Stovetop White Chicken Chili
- Heat up a large stockpot or Dutch oven over medium heat for about 2 minutes. Add oil and let that heat through for another minute. Sauté onions for about 4-5 minutes until soft, stirring occasionally. Add in garlic cloves and sauté for another minute, stirring often.
- Add in the spices and green chiles. Add in the beans, corn, shredded chicken, broth, and salt. Bring to a boil over medium-high heat, and then reduce to a simmer and cook for 10 minutes, stirring occasionally.
- Add lime juice and the cream cheese and whisk until cream cheese is well incorporated and no chunks remain. This may take a few minutes depending on the type of cream cheese you use. Be patient and break apart those clumps, as this will ensure the soup continues to thicken. Add lime juice and taste for additional salt and pepper.

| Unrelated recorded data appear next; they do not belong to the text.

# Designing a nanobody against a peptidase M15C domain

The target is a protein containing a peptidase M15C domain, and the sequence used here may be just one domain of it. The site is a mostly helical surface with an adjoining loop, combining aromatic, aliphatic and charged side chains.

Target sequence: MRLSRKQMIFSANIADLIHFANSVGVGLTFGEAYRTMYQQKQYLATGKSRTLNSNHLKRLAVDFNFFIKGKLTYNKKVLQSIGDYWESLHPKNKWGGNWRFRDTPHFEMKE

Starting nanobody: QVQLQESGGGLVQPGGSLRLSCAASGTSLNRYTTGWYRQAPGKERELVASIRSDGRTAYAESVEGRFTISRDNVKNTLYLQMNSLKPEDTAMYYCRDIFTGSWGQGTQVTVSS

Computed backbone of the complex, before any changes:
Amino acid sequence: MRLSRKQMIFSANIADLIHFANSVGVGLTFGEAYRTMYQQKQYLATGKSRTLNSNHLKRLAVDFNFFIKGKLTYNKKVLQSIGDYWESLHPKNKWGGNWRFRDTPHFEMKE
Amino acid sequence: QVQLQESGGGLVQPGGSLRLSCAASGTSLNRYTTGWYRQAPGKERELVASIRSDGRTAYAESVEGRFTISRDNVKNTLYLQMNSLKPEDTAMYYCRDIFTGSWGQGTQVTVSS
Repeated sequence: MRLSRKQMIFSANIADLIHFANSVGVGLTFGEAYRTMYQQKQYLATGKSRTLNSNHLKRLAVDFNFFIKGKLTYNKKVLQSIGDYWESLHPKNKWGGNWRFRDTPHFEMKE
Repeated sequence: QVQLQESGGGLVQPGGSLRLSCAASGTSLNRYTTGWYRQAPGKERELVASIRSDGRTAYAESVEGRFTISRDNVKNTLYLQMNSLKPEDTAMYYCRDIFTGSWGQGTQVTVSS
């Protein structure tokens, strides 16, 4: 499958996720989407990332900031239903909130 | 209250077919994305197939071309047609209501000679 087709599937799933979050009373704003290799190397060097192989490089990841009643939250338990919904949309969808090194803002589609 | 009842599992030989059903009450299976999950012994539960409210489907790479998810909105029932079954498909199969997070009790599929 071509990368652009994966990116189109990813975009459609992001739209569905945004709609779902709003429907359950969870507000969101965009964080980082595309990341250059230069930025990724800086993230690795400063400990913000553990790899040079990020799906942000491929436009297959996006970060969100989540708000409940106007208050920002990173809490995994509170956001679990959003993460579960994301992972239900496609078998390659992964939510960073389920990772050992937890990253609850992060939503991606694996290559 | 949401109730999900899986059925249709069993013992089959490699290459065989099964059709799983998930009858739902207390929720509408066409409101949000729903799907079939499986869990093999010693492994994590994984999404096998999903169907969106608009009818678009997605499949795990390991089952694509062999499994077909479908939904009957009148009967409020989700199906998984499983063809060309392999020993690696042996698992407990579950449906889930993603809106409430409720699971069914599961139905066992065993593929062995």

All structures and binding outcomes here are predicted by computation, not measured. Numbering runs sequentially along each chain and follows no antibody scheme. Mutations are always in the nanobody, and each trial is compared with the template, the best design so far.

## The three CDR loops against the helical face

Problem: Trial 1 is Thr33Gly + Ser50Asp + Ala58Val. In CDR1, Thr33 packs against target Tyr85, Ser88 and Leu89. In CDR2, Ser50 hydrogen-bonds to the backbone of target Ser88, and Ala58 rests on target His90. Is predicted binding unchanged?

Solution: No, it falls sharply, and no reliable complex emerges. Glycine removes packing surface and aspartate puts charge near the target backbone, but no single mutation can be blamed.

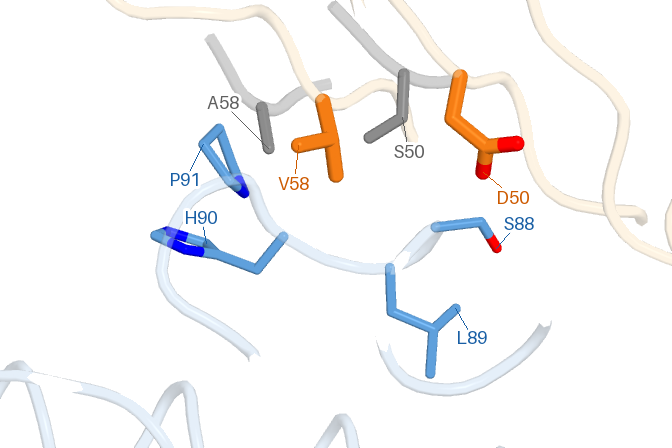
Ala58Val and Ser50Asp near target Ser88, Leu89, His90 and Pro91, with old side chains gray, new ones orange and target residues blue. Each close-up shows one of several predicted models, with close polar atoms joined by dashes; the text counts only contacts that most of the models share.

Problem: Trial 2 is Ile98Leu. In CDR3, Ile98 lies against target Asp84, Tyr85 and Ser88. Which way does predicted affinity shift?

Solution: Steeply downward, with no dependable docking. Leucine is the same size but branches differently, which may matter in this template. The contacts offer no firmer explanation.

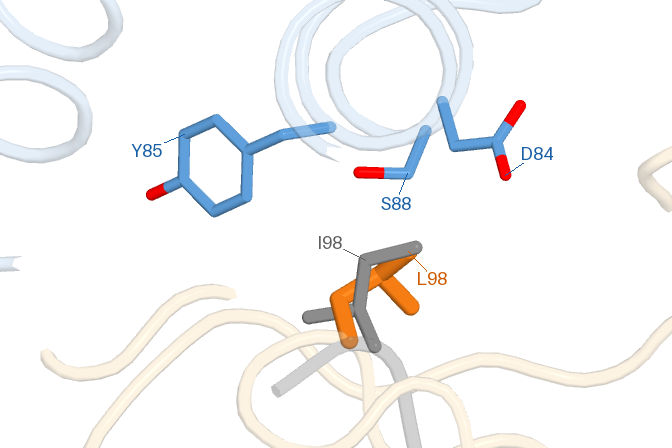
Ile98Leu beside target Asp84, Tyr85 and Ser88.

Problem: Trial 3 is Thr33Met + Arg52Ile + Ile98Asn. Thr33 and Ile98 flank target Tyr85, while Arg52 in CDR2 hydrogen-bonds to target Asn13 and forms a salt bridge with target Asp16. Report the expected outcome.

- If you are using raw chicken, layer the chicken thighs on top of the beans and corn, and pour the broth on top. Cook at medium-high heat until it reaches a boil, and then reduce to a simmer and cook for about 15-20 minutes until chicken is cooked through (internal temperature should read 165 degrees Fahrenheit.)
- Once chicken is cooked, turn off heat and take out the thighs. When chicken is cool enough to handle, shred with two forks or shred in a stand mixer. Add the chicken back into the pot, along with the cream cheese.
- Add lime juice and the cream cheese and whisk until cream cheese is well incorporated and no chunks remain. This may take a few minutes depending on the type of cream cheese you use. Be patient and break apart those clumps, as this will ensure the soup continues to thicken. Stir in 2 tbsp of the cilantro, and taste for additional salt and pepper.
- Ladle into bowls and serve with desired toppings / the rest of the cilantro.